Like many of my fellow Chicago Now bloggers, I am writing this week to offer advice to a new grad (or graduates) about non-profit, social entrepreneurship, or other social change careers. As someone who has had a long career which includes nonprofit work, this is especially timely - I'm more than happy to share my experiences. (Plus, I think it will make for some interesting online conversation.
So without further adieu, here are some suggestions for current grads looking to enter the realm of nonprofits, social ventures, and other social change agencies:
- Working in Social Change Doesn't Make You Special - It's very easy to believe that because we may be working for noble causes, we are somehow provided with a greater nobility. It's still very important for us to maintain a sense of humility - that we're all in this together, and should advocate for collaboration and community over "gatekeeping".
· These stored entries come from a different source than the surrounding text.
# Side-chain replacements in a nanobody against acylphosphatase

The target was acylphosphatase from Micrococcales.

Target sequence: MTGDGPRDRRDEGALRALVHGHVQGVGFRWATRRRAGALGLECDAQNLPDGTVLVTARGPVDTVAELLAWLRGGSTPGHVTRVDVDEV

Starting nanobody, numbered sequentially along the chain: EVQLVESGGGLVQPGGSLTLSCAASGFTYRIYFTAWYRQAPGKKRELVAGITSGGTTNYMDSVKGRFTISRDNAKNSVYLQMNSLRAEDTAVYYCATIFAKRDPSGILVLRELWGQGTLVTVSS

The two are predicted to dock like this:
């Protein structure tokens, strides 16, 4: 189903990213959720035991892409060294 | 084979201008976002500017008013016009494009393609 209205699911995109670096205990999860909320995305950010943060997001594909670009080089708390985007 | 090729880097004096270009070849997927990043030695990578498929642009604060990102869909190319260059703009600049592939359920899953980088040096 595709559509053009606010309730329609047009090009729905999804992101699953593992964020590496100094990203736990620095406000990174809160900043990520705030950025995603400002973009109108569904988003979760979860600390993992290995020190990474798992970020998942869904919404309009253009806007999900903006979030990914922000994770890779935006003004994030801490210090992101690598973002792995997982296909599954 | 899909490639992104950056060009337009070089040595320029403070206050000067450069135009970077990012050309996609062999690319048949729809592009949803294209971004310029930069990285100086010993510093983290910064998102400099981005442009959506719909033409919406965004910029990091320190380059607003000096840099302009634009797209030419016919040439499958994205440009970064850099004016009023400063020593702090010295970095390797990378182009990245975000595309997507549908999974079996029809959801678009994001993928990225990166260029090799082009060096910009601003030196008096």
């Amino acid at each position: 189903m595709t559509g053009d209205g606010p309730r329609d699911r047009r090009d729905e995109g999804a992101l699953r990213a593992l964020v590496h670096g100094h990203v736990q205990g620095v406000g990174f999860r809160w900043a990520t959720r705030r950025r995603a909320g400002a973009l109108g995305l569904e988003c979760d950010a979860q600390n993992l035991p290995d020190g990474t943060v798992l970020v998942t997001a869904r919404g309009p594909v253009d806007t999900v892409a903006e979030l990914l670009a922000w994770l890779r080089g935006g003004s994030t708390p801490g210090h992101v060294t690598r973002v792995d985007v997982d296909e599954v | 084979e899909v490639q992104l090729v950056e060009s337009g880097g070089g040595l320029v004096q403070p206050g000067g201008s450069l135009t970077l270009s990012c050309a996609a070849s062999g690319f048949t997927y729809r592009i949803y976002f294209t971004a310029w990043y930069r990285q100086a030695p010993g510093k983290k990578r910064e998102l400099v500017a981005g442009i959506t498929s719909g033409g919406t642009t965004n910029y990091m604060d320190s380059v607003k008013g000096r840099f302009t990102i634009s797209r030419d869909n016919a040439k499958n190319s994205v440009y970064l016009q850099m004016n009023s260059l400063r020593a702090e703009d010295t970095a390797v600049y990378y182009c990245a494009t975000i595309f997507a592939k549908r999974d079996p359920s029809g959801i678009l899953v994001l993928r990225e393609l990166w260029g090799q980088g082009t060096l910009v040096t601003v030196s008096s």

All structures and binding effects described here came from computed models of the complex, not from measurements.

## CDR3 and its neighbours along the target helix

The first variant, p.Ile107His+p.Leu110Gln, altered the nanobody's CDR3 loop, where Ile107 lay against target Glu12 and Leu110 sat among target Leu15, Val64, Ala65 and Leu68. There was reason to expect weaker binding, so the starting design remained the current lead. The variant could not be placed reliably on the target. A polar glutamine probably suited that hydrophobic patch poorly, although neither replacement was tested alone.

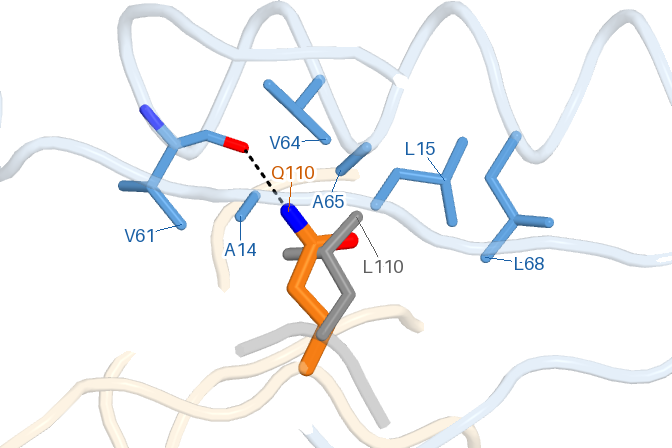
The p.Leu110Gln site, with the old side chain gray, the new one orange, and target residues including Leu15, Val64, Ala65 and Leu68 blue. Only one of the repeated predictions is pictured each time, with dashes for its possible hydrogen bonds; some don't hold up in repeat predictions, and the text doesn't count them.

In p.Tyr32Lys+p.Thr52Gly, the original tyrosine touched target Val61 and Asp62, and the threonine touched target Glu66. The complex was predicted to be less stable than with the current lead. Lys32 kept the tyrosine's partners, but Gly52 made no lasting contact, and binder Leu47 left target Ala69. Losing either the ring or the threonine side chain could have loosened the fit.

- Your Career Will Evolve and Grow - Although new grads may be
starting at a relatively low position, their careers are going to change, grow, and evolve. Speaking from personal experience, I started as a substance abuse counselor, entered community mobilization and nonprofit administration, and now consult for nonprofits and social ventures....which I never predicted would happen. Change is something to be embraced, welcomed, and nurtured in a nonprofit/social change career.
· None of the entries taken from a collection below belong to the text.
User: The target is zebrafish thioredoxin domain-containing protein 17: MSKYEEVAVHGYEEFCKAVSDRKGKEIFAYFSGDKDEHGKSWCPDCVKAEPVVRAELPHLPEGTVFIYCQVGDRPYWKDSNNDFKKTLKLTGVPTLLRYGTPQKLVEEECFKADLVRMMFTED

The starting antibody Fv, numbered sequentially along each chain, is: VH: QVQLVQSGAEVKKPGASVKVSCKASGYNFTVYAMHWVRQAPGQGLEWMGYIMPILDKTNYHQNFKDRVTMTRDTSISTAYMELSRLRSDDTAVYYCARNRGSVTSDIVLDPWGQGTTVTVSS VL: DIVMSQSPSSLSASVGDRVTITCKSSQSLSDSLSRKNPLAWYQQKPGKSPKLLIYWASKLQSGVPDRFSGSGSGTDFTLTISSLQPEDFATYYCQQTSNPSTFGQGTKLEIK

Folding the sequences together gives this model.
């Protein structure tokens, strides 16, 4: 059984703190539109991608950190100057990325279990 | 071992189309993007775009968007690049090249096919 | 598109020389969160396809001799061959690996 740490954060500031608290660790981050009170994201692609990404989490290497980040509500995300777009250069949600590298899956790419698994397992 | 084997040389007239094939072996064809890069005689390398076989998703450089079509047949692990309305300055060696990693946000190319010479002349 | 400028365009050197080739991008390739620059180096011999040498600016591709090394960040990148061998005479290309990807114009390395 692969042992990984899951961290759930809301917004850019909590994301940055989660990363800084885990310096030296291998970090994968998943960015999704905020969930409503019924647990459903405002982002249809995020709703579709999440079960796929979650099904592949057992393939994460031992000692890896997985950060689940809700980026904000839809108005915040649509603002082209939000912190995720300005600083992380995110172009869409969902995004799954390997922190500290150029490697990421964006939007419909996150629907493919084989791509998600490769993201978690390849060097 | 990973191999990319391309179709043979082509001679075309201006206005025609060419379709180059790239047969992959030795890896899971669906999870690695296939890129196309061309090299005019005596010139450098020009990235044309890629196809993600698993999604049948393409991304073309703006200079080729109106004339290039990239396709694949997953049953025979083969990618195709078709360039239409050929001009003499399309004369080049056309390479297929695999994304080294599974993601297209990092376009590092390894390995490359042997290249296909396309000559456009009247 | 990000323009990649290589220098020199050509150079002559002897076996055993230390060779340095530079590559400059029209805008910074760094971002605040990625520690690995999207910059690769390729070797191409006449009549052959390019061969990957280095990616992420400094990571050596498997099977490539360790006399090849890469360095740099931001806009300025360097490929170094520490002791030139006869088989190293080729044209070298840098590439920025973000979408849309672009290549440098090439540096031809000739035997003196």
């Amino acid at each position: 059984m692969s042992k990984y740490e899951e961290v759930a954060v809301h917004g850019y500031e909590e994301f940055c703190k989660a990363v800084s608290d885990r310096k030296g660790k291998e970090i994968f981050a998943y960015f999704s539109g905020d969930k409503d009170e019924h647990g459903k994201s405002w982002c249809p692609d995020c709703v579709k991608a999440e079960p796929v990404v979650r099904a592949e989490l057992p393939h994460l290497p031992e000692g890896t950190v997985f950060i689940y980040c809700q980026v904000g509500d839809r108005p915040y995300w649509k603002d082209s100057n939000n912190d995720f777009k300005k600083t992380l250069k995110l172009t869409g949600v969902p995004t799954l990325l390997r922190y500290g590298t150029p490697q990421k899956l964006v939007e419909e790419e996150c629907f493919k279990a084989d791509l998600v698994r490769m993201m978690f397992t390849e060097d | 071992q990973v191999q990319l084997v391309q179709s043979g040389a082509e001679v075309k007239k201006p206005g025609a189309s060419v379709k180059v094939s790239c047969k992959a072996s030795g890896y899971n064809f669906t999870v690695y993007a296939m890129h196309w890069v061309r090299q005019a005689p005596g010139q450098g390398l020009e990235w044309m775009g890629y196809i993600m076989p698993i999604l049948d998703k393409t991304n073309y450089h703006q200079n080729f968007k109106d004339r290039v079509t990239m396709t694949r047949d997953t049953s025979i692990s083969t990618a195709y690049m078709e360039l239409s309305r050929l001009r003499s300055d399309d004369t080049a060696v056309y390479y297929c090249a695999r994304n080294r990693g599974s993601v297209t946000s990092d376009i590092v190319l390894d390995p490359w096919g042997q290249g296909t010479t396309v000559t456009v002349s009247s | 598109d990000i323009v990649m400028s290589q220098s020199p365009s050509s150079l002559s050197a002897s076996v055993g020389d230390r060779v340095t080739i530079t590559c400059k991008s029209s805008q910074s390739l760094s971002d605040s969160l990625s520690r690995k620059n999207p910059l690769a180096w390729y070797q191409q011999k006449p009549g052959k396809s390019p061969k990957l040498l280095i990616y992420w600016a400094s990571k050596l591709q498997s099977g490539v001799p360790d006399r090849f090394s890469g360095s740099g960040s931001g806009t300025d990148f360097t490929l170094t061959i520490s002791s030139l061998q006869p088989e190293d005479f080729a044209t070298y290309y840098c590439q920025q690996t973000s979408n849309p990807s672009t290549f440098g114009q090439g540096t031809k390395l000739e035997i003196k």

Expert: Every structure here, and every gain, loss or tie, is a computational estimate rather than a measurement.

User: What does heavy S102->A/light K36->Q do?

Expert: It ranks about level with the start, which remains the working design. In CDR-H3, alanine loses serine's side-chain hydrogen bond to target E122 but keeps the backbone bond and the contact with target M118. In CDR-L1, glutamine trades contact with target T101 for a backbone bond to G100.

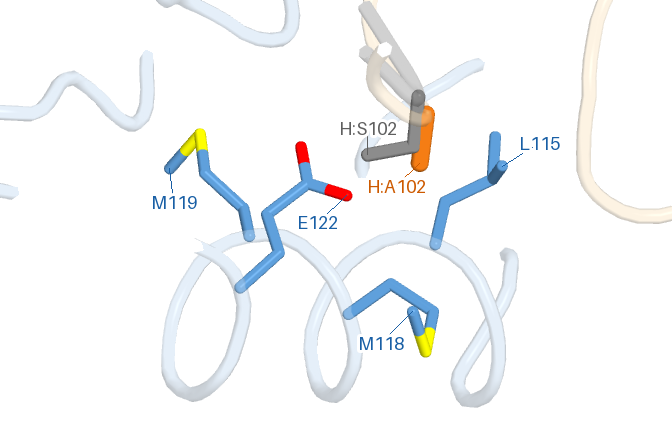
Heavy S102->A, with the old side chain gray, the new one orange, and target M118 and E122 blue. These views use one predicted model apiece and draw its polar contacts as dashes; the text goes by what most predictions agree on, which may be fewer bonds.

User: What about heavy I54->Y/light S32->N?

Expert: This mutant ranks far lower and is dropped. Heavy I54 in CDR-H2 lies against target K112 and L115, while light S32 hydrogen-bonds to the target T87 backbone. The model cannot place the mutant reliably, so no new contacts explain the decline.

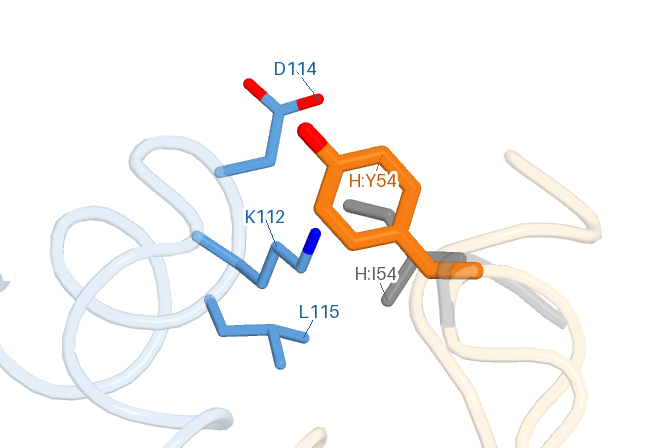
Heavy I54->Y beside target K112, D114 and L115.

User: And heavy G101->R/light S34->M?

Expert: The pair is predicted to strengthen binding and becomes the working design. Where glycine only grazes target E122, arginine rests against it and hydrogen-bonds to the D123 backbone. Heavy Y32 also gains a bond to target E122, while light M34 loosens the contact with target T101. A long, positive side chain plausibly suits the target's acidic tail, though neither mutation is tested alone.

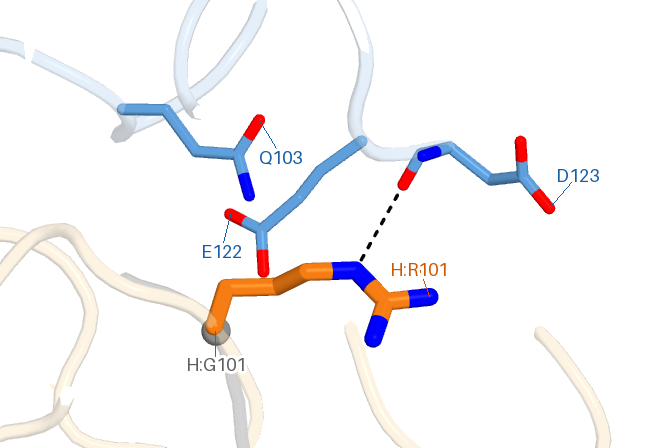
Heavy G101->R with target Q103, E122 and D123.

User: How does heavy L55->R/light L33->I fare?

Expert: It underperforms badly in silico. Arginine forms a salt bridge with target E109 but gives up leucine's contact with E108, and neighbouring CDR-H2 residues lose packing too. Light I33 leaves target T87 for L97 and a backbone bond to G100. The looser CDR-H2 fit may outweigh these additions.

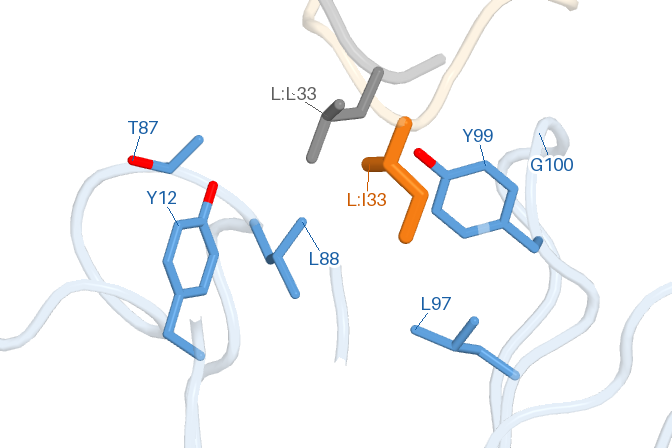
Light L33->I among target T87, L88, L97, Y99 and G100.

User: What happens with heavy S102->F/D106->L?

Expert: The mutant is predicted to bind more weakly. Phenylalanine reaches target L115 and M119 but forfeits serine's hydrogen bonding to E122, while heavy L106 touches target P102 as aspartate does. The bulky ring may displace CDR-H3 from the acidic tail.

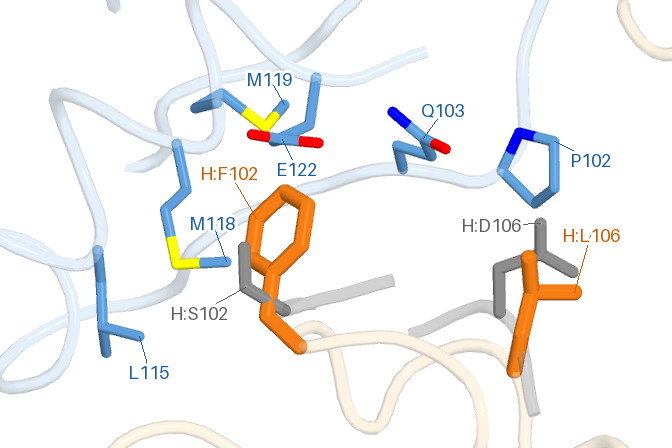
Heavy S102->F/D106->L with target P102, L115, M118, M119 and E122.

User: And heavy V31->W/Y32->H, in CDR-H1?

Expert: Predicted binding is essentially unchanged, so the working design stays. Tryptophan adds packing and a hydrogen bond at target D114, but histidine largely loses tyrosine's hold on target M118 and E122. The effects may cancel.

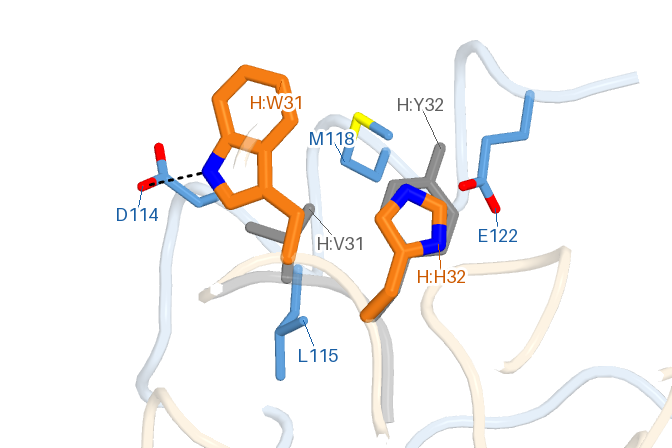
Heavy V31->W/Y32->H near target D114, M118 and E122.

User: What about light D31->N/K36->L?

- Technology Itself Is Not A Cure-All - With increasing awareness and advocacy around technology (such as open source software, social media, etc), it is very easy to forget that technology and web-based tools are a means to an end (serving a specific business purpose) rather than ends in
- Network, Network, Network - Although Millenials are really good at reaching out and connecting, many other graduates of various generations sometimes avoid this. One good tool for researching contacts and finding professional information is Linked In...and using Twitter and engagement platforms like Hootsuite can be beneficial in engaging in real-time conversations. (Plus, Chicago has a variety of networking events, and Networked Chicago lists various networking events and opportunities. And speaking of which....
- People Are Not Means to An End - Whether they're networking contacts, volunteers, clients, or online advocates, other people are human beings to be treated with respect and dignity. It's a lesson that can be easily forgotten in day-to-day work, but is the most critical lesson I've learned from working in social change
- Burnout Is Avoidable Through Balance - Working in nonprofits and social change often means hard work, long hours, and handling difficult situations - all of which can lead to burnout. Having a life outside
of work is critical, and taking time off to recharge can be extremely healthy - and helpful - to your career.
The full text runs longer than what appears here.